= Masters of the Backside =

UK musical group

Masters of the Backside was an early British punk rock group. They never released a recording or performed beyond practice sessions, but the group's members went on to greater success: Chrissie Hynde later fronted The Pretenders, and Dave Vanian, Captain Sensible and Rat Scabies were subsequently founding members of The Damned.

The band was formed by future Sex Pistols manager Malcolm McLaren, who wanted to create a band with the sound of Ramones and the style of former Television member Richard Hell, both of whom he had seen perform at CBGB. He initially intended the band to have two singers.

The band is only known to have performed once, before a small invited audience in a church hall in Lisson Grove, London.

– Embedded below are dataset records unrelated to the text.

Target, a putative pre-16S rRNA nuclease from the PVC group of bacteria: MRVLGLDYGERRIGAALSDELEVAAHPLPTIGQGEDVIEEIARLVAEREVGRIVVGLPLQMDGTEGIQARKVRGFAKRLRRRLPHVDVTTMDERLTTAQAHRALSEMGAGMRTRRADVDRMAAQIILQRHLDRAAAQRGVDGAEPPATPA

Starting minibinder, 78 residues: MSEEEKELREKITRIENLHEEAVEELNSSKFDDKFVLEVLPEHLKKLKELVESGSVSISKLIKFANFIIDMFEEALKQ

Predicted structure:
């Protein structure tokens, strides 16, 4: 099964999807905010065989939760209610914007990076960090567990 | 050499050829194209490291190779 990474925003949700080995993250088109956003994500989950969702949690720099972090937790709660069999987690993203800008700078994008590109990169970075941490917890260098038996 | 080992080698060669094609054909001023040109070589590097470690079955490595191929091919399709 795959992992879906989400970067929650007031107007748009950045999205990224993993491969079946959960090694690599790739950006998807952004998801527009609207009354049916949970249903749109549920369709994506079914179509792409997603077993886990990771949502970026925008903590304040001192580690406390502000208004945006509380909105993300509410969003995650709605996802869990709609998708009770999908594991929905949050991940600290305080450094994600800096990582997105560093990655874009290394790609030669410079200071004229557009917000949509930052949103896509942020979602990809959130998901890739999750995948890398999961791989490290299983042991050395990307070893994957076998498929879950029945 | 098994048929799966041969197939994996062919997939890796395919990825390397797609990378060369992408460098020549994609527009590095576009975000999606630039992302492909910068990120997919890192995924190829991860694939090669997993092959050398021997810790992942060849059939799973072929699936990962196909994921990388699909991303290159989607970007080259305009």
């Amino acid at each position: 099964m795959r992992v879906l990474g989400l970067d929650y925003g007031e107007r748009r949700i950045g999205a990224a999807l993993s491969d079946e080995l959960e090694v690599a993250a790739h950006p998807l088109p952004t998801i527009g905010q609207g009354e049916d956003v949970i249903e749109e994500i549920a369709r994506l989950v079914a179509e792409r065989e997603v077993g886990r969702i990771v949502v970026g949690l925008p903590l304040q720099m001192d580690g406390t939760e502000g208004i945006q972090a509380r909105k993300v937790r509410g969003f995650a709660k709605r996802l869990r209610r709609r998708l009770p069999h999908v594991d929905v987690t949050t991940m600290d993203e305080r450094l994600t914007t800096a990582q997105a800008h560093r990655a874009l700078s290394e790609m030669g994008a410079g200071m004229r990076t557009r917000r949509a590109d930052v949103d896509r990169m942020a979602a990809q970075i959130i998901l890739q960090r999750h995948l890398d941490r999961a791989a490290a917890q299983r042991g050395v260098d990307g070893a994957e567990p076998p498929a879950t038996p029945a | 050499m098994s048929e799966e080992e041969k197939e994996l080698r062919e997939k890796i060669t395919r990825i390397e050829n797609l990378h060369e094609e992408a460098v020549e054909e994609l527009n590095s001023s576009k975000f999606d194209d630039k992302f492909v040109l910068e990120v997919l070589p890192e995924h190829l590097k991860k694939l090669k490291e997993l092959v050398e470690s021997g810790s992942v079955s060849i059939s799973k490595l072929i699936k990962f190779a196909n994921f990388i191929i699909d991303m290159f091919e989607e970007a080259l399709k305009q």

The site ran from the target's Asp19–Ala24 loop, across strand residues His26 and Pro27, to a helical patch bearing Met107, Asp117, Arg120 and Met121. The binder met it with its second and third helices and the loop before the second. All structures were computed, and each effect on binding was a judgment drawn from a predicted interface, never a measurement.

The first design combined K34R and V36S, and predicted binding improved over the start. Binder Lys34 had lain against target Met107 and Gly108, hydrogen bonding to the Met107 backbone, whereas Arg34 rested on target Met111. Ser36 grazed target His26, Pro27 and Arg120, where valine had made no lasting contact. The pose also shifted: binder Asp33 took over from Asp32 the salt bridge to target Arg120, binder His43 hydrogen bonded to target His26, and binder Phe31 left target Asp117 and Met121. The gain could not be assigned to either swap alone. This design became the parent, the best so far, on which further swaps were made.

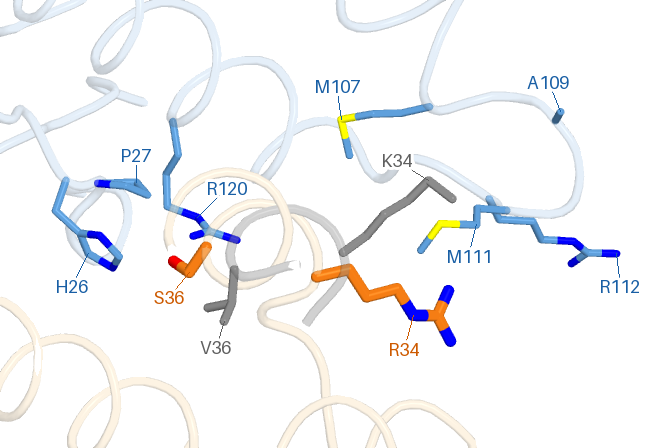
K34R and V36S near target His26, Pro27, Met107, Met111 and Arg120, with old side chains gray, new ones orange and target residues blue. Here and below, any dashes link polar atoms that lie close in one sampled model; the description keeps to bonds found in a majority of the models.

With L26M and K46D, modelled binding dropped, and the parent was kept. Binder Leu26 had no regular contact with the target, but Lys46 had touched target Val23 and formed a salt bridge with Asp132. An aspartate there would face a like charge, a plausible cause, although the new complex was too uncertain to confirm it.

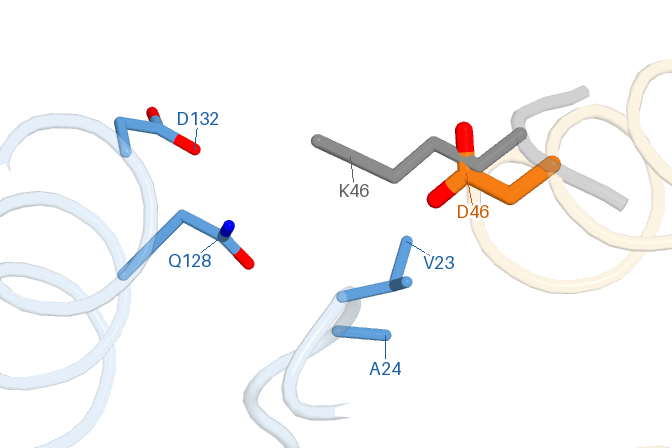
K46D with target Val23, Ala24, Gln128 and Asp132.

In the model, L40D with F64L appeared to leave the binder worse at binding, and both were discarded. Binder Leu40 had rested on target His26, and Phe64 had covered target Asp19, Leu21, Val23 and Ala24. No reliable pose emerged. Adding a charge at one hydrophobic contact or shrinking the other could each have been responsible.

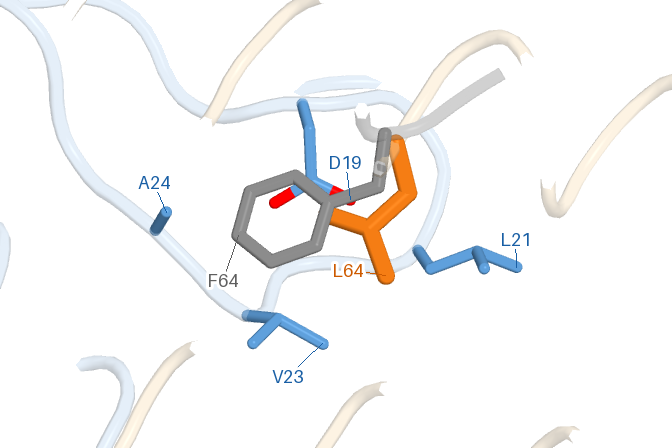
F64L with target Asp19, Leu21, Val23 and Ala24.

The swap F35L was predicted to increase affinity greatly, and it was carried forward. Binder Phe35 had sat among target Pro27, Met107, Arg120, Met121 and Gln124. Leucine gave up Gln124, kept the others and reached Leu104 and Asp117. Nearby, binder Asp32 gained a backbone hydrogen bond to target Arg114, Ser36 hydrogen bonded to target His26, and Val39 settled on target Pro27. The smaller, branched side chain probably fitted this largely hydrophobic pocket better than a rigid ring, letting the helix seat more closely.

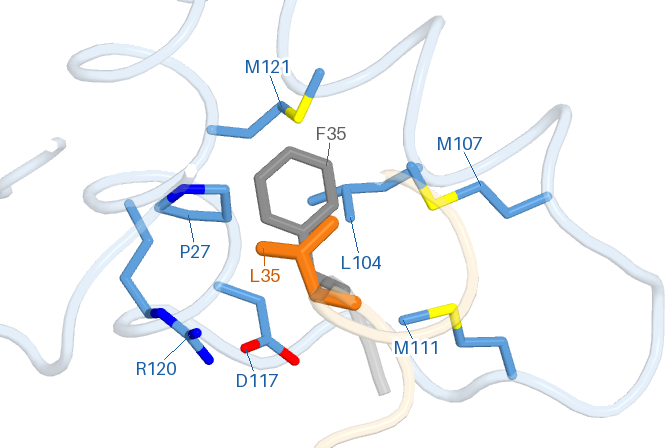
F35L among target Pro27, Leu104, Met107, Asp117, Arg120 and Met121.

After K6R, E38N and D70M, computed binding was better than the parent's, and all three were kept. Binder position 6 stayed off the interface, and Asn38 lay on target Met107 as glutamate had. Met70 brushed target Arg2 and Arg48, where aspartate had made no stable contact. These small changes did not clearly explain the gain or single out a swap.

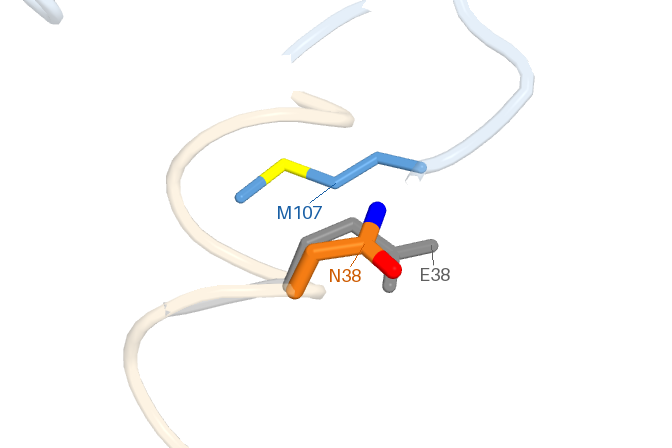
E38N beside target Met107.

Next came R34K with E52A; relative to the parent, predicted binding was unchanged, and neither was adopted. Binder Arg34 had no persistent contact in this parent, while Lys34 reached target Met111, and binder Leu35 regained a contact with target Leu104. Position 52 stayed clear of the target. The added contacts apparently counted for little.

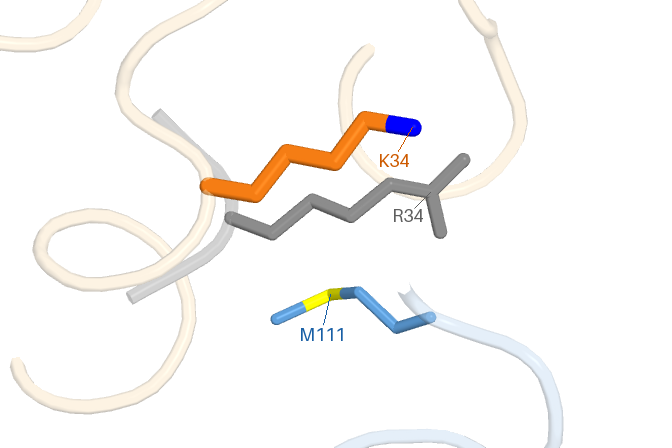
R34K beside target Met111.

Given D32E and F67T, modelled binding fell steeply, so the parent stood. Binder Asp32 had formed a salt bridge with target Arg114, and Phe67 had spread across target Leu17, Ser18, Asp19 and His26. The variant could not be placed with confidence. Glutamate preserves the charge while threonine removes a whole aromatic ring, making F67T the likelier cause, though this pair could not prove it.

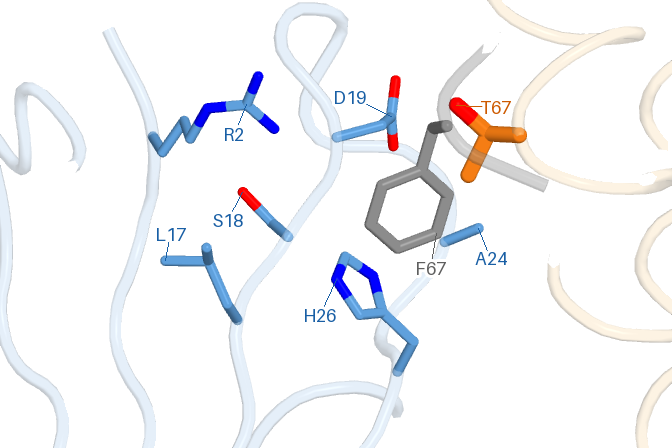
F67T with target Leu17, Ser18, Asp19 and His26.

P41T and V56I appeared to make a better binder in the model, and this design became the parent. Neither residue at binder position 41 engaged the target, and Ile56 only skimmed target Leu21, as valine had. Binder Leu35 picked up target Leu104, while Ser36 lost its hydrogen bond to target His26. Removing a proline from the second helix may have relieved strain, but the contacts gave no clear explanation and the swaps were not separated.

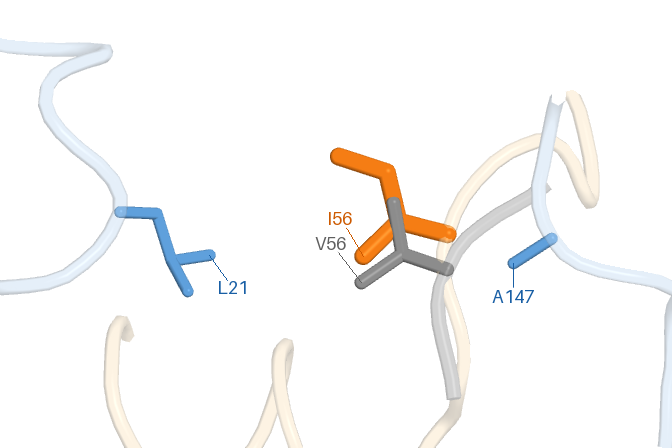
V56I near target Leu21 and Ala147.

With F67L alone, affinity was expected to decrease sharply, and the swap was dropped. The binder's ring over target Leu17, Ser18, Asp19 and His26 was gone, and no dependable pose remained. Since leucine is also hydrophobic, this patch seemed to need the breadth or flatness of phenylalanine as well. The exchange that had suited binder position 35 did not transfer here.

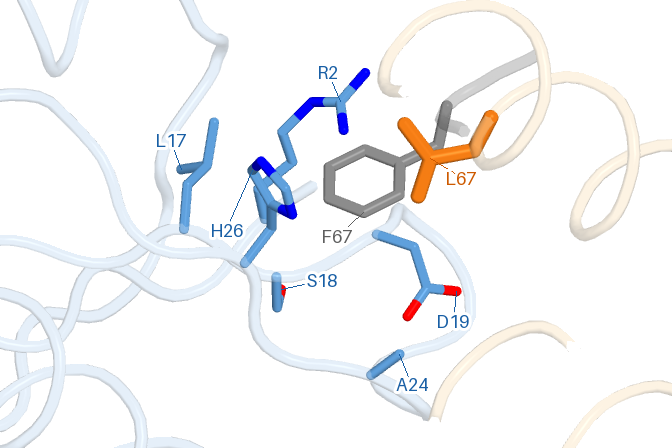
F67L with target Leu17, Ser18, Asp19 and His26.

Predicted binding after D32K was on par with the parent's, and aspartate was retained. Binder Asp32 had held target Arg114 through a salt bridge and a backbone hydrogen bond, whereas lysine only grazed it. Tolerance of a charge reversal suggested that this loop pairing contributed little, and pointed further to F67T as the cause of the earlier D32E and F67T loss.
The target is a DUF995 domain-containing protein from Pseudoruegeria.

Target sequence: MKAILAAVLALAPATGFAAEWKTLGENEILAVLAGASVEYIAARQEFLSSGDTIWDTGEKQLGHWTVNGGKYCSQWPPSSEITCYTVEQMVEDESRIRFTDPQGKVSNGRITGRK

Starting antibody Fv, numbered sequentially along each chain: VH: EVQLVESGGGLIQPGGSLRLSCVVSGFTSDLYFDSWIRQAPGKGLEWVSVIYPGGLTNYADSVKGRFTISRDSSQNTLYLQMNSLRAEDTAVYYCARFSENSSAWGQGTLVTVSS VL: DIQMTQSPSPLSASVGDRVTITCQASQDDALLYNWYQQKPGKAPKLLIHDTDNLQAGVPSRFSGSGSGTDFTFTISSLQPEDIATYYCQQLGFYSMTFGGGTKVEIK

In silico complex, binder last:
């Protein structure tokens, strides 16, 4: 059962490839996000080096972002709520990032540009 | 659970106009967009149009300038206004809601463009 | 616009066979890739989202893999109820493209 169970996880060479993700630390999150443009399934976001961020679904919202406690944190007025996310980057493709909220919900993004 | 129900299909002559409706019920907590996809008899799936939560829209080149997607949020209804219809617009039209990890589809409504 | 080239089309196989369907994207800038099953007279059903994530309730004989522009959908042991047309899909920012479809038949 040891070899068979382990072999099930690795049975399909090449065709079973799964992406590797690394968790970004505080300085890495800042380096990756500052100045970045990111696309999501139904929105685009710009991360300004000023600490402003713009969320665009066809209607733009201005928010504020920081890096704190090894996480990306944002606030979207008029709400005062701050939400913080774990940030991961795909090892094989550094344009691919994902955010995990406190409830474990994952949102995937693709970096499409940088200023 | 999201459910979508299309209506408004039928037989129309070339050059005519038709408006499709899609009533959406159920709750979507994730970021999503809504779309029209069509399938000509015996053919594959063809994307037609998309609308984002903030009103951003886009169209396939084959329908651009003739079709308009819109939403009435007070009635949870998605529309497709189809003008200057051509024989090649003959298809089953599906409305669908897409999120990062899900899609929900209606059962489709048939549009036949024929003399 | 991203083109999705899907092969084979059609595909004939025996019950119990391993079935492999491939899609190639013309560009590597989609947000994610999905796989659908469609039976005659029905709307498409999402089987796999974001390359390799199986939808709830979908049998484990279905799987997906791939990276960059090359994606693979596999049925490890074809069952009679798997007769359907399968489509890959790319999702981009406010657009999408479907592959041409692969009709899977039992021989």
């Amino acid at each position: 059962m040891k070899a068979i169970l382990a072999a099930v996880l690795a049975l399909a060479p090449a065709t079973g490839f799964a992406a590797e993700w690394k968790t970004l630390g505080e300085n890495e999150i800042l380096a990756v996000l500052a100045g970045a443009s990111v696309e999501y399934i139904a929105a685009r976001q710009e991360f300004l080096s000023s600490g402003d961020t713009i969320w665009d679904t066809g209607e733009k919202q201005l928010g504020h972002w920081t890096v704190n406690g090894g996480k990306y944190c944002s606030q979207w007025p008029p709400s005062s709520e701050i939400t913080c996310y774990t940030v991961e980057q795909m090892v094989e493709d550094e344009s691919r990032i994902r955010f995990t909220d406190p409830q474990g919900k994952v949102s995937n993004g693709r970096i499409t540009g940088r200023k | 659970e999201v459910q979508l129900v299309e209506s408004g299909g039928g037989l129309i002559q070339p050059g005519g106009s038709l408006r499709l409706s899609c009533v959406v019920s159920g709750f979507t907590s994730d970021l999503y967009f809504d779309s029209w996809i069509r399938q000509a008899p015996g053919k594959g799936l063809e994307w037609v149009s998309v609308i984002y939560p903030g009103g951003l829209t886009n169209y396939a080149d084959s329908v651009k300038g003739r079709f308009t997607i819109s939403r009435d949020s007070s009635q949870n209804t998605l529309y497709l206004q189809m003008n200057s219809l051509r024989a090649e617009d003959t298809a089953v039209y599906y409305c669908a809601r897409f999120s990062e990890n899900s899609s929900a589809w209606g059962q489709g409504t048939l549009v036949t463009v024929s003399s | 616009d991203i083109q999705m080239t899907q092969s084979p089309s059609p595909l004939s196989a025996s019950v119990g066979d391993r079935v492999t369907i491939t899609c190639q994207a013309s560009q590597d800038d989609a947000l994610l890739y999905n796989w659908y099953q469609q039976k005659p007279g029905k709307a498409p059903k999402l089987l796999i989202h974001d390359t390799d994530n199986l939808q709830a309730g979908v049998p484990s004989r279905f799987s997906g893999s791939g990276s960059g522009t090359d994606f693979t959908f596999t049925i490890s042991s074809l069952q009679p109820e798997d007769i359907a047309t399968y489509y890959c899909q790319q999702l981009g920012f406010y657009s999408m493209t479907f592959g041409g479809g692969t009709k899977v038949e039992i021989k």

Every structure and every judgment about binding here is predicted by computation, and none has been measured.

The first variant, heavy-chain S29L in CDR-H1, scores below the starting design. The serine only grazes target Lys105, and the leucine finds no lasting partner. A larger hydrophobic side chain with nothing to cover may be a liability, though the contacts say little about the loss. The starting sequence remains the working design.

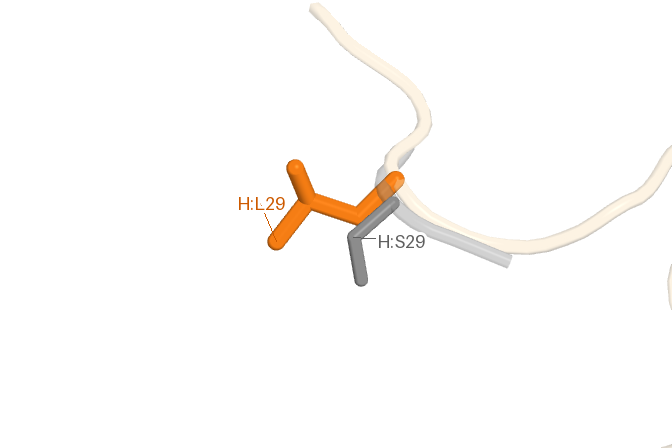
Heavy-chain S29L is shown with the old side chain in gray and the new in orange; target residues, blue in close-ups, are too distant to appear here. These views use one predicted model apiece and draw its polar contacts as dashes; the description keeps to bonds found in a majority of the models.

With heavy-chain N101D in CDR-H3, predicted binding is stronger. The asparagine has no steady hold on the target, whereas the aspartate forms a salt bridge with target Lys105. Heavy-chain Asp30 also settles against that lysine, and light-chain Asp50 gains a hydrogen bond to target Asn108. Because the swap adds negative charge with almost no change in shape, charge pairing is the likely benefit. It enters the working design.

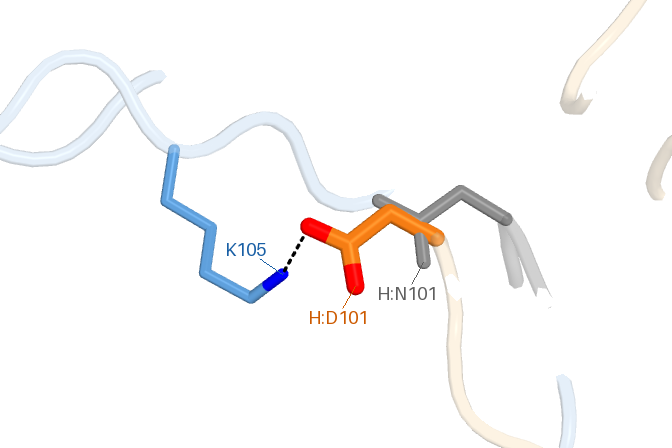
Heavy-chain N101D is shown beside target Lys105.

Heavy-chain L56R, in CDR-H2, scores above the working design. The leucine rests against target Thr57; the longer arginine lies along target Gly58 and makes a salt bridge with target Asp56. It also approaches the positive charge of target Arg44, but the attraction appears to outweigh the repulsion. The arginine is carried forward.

They broke up before playing any public concerts or recording any material, after the members became tired of McLaren's need to control their activity. McLaren had more success with his second band, Sex Pistols, and Hynde eventually formed the Pretenders while Vanian, Sensible, and Scabies teamed up with former London SS member Brian James to form The Damned.

Masters of the Backside has since gone on to attain semi-legendary status with punks alongside London SS and The Flowers of Romance.

It is unclear when the band began using the name "Masters of the Backside" as The Damned acknowledge some of their members first performed together in a group with Hynde but they refer to the project as being unnamed, or with Hynde's preferred name Dishonorable Discharge.